WHAT NEEDS TO BE DONE
Only lines that contain the word "like" are to be returned from the data below.

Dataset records
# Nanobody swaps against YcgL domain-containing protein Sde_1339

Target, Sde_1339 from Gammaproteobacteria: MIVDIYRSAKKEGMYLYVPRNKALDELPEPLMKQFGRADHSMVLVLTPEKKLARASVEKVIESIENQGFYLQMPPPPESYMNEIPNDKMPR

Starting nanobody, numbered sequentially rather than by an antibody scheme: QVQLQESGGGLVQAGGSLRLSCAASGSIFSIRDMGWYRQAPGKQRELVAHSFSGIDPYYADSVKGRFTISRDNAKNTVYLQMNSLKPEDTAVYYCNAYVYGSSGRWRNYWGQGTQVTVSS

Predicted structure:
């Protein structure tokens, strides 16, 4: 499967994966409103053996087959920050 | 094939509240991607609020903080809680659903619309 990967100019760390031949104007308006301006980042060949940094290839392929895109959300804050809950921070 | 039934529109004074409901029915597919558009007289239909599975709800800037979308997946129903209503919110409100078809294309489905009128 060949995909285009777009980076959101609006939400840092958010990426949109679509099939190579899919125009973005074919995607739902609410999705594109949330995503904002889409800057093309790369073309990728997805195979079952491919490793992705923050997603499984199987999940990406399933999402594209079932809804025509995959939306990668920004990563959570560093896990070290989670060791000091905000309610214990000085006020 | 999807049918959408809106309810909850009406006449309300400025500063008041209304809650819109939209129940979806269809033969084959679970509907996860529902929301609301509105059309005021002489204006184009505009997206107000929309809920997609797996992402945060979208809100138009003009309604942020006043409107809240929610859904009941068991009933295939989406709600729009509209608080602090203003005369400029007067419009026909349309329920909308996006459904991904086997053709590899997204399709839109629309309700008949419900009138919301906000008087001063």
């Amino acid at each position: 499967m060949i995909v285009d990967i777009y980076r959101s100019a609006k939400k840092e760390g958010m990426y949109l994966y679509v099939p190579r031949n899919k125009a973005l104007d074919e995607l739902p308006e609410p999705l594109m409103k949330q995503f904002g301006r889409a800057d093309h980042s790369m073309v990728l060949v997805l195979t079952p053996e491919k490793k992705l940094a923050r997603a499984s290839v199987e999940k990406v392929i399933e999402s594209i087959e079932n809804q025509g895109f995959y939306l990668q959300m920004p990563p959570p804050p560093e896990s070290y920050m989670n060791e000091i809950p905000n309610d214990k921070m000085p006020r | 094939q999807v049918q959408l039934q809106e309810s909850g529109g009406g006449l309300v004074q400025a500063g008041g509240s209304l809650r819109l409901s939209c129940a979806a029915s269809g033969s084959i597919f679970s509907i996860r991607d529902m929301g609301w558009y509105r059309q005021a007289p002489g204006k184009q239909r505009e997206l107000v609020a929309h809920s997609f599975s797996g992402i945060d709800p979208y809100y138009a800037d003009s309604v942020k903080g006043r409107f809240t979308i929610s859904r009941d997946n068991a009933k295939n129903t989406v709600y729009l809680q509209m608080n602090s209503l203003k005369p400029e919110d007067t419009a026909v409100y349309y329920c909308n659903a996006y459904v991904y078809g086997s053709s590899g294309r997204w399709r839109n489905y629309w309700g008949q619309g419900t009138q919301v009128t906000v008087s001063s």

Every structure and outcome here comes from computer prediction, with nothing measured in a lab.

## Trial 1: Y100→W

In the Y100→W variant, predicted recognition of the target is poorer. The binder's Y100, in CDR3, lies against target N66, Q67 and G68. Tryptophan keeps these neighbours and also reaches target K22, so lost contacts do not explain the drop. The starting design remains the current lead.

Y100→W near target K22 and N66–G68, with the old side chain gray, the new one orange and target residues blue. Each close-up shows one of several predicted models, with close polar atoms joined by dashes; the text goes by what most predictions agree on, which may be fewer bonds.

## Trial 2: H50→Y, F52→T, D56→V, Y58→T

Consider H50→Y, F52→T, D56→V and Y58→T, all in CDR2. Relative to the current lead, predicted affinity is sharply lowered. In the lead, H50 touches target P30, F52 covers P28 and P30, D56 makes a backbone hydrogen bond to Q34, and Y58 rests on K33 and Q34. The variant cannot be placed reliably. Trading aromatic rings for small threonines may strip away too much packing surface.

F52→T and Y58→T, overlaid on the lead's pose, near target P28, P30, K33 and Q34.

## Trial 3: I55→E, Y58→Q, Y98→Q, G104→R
==
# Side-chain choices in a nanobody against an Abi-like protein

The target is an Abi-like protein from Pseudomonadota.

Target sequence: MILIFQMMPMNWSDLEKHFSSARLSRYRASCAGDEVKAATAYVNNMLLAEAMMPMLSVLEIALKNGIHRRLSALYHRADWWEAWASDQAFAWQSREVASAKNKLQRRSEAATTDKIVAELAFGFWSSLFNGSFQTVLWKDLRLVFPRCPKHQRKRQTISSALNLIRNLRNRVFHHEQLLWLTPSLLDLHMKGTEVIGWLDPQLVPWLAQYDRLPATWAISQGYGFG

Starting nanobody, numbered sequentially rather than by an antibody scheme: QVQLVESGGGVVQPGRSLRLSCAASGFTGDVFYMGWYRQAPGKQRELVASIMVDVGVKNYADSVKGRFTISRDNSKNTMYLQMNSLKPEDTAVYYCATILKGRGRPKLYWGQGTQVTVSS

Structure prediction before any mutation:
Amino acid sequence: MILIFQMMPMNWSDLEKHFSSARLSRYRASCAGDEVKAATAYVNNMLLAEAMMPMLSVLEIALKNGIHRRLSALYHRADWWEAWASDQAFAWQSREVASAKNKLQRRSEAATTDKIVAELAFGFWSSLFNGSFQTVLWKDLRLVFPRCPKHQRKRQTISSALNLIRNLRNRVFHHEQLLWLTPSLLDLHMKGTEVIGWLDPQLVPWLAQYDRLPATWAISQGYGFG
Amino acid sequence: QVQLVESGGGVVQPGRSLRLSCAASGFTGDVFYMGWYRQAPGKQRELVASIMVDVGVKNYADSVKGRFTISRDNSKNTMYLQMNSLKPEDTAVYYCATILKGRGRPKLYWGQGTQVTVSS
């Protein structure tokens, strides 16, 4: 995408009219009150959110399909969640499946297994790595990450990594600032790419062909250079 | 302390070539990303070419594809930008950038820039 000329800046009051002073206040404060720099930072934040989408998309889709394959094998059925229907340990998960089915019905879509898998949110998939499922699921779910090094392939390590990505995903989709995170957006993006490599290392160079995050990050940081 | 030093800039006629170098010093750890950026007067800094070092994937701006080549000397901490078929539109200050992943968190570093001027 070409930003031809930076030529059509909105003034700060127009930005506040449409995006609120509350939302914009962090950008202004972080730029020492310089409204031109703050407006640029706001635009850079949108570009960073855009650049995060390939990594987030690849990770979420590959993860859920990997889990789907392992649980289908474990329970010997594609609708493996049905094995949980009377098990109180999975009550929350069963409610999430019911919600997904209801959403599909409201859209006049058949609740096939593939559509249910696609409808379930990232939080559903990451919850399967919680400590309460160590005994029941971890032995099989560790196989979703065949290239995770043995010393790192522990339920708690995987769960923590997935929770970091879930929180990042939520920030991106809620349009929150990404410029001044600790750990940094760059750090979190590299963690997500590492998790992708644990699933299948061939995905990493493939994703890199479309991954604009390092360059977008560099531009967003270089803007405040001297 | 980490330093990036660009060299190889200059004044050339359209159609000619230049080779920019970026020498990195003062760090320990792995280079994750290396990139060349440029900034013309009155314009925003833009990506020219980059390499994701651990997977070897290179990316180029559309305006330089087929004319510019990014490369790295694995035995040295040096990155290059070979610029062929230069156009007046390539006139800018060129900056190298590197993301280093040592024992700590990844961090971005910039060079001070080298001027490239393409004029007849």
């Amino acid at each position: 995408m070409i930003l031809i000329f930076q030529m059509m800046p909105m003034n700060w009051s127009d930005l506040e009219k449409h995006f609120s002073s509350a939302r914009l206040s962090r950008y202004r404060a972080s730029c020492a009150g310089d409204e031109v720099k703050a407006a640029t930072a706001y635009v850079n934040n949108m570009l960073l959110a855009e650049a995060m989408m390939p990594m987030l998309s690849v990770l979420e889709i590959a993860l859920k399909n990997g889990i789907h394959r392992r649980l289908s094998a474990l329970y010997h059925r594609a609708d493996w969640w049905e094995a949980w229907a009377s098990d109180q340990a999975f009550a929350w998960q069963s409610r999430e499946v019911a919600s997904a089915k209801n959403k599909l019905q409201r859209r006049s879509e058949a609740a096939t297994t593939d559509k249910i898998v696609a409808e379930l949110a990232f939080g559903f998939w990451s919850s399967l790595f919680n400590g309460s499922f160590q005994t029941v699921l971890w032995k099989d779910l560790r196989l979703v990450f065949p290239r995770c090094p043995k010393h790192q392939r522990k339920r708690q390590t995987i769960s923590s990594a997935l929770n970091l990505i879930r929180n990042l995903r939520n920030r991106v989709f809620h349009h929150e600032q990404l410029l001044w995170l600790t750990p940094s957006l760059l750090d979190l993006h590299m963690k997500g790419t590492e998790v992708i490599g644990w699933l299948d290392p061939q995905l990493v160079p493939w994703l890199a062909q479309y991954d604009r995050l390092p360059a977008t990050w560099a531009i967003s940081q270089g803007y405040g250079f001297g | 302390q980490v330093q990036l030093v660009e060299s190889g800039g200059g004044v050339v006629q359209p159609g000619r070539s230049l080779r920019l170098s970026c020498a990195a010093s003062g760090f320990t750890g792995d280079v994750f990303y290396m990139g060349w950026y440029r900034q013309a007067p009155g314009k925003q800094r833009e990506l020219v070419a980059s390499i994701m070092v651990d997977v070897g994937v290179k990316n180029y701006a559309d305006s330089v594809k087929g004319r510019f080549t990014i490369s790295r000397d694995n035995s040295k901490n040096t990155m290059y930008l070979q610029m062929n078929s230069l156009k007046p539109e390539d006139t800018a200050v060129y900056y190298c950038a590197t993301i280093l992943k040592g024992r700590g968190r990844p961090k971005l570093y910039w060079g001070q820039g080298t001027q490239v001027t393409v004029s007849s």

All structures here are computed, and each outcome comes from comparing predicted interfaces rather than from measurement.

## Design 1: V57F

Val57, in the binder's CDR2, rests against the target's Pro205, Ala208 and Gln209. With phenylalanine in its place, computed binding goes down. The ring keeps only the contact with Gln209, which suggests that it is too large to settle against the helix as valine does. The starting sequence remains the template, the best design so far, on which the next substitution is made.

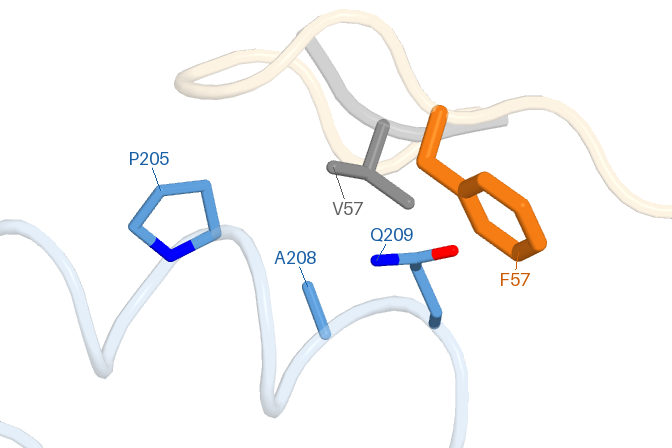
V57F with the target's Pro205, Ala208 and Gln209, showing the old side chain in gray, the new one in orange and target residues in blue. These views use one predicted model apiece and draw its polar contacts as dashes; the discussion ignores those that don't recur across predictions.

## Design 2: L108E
...
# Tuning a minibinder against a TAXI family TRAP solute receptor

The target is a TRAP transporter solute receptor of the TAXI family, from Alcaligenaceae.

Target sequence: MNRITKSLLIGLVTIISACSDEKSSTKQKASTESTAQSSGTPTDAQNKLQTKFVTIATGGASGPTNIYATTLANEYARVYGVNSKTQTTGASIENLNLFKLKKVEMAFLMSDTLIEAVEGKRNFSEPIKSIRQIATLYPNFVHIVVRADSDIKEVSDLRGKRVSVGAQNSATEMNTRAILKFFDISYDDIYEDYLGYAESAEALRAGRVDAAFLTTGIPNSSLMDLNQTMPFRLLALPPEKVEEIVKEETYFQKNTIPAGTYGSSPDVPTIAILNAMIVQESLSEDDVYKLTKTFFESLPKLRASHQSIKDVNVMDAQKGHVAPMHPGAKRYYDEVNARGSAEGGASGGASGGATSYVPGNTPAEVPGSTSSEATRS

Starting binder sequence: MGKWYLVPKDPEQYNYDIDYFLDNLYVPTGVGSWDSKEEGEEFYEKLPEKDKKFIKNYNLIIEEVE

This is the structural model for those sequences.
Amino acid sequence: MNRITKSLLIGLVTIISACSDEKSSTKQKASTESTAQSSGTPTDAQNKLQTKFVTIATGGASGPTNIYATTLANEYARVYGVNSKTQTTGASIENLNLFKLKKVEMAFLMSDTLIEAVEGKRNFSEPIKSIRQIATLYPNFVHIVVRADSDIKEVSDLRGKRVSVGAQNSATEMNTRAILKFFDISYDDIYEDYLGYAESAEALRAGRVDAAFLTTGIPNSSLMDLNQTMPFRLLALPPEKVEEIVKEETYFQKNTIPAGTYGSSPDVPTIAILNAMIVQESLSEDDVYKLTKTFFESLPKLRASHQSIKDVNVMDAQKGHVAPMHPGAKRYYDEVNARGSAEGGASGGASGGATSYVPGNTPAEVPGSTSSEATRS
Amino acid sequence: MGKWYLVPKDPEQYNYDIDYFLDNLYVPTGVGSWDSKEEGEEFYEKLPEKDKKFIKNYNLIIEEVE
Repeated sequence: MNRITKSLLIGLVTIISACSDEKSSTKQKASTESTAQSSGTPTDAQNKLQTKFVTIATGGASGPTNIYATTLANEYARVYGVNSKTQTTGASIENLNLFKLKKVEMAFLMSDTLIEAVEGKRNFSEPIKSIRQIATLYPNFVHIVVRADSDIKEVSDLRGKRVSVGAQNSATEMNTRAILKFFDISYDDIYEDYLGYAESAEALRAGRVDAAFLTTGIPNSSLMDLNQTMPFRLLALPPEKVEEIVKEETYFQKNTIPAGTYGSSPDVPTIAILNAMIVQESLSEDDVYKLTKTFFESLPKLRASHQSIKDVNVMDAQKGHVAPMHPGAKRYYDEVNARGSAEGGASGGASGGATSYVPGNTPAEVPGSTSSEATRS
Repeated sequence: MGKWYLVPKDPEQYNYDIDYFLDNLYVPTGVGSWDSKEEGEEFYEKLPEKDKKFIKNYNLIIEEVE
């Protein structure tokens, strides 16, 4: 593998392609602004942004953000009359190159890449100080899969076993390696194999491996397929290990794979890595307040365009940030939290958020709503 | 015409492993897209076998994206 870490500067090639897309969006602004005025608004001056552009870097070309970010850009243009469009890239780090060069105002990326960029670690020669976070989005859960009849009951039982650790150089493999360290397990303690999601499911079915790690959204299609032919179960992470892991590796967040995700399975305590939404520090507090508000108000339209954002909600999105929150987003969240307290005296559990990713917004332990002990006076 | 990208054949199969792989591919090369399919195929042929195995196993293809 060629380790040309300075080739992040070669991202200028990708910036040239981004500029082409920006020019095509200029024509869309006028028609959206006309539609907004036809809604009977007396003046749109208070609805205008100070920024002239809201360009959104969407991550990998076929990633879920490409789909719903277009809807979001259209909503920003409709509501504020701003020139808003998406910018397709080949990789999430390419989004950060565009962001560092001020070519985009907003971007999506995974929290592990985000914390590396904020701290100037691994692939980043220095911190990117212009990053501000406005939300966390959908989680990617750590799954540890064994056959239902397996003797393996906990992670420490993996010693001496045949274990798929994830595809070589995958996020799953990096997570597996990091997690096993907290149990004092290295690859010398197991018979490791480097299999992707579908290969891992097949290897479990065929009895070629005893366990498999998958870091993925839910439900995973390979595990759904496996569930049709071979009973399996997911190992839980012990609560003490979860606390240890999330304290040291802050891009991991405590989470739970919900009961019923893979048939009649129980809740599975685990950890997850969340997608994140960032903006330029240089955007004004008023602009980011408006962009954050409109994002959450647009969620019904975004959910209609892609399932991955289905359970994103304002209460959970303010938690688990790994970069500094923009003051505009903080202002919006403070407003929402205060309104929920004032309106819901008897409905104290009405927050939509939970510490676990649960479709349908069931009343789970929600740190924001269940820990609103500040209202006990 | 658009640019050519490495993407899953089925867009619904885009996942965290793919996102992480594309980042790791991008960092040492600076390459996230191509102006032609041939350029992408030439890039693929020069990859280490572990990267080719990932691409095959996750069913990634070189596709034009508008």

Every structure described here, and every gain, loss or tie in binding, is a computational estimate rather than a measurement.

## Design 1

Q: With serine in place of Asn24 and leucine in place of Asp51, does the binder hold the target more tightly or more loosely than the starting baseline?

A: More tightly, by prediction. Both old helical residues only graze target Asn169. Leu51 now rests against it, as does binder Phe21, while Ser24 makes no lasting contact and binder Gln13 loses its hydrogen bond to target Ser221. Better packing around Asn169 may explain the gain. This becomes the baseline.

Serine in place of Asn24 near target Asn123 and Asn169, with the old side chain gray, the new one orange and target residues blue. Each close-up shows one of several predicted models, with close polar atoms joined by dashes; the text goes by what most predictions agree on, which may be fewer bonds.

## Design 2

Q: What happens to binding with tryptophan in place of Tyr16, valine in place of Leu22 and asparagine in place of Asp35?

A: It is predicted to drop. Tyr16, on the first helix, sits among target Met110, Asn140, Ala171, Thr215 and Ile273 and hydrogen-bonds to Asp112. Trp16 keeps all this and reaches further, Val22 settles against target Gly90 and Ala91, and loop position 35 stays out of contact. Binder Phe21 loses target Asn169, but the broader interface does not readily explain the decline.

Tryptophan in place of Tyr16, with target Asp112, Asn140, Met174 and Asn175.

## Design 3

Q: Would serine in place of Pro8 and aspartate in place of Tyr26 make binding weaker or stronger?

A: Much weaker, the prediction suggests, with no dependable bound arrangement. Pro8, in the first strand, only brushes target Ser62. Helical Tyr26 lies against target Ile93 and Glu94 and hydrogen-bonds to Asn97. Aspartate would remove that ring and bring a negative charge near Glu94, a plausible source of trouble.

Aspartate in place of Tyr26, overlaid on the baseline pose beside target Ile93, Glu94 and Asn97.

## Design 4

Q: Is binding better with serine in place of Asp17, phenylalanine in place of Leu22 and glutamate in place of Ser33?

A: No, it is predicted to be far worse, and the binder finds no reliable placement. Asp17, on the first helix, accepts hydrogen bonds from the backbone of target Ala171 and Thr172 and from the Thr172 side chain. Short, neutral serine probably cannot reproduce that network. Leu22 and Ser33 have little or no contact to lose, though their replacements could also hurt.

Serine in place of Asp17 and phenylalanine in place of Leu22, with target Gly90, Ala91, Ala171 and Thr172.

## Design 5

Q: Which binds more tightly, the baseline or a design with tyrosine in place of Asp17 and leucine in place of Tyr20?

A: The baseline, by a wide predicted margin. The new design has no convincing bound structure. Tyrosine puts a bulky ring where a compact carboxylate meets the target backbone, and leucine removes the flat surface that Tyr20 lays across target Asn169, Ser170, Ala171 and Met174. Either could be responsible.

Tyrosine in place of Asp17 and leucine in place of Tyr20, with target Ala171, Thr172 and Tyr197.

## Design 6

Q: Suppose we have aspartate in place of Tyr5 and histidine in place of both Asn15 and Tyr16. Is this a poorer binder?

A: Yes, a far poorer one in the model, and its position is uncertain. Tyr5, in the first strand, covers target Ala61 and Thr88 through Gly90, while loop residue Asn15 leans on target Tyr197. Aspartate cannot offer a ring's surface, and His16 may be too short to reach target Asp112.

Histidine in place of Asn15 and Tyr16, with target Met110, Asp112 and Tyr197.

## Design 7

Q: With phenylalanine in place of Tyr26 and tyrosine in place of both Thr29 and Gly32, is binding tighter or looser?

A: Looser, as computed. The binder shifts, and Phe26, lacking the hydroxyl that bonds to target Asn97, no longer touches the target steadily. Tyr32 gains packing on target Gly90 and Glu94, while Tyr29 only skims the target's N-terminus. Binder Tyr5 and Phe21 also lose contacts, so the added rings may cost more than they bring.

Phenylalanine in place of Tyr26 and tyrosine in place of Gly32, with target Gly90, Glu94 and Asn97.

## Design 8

ANSWER TO THIS TASK
# Side-chain choices in a nanobody against an Abi-like protein
The target is an Abi-like protein from Pseudomonadota.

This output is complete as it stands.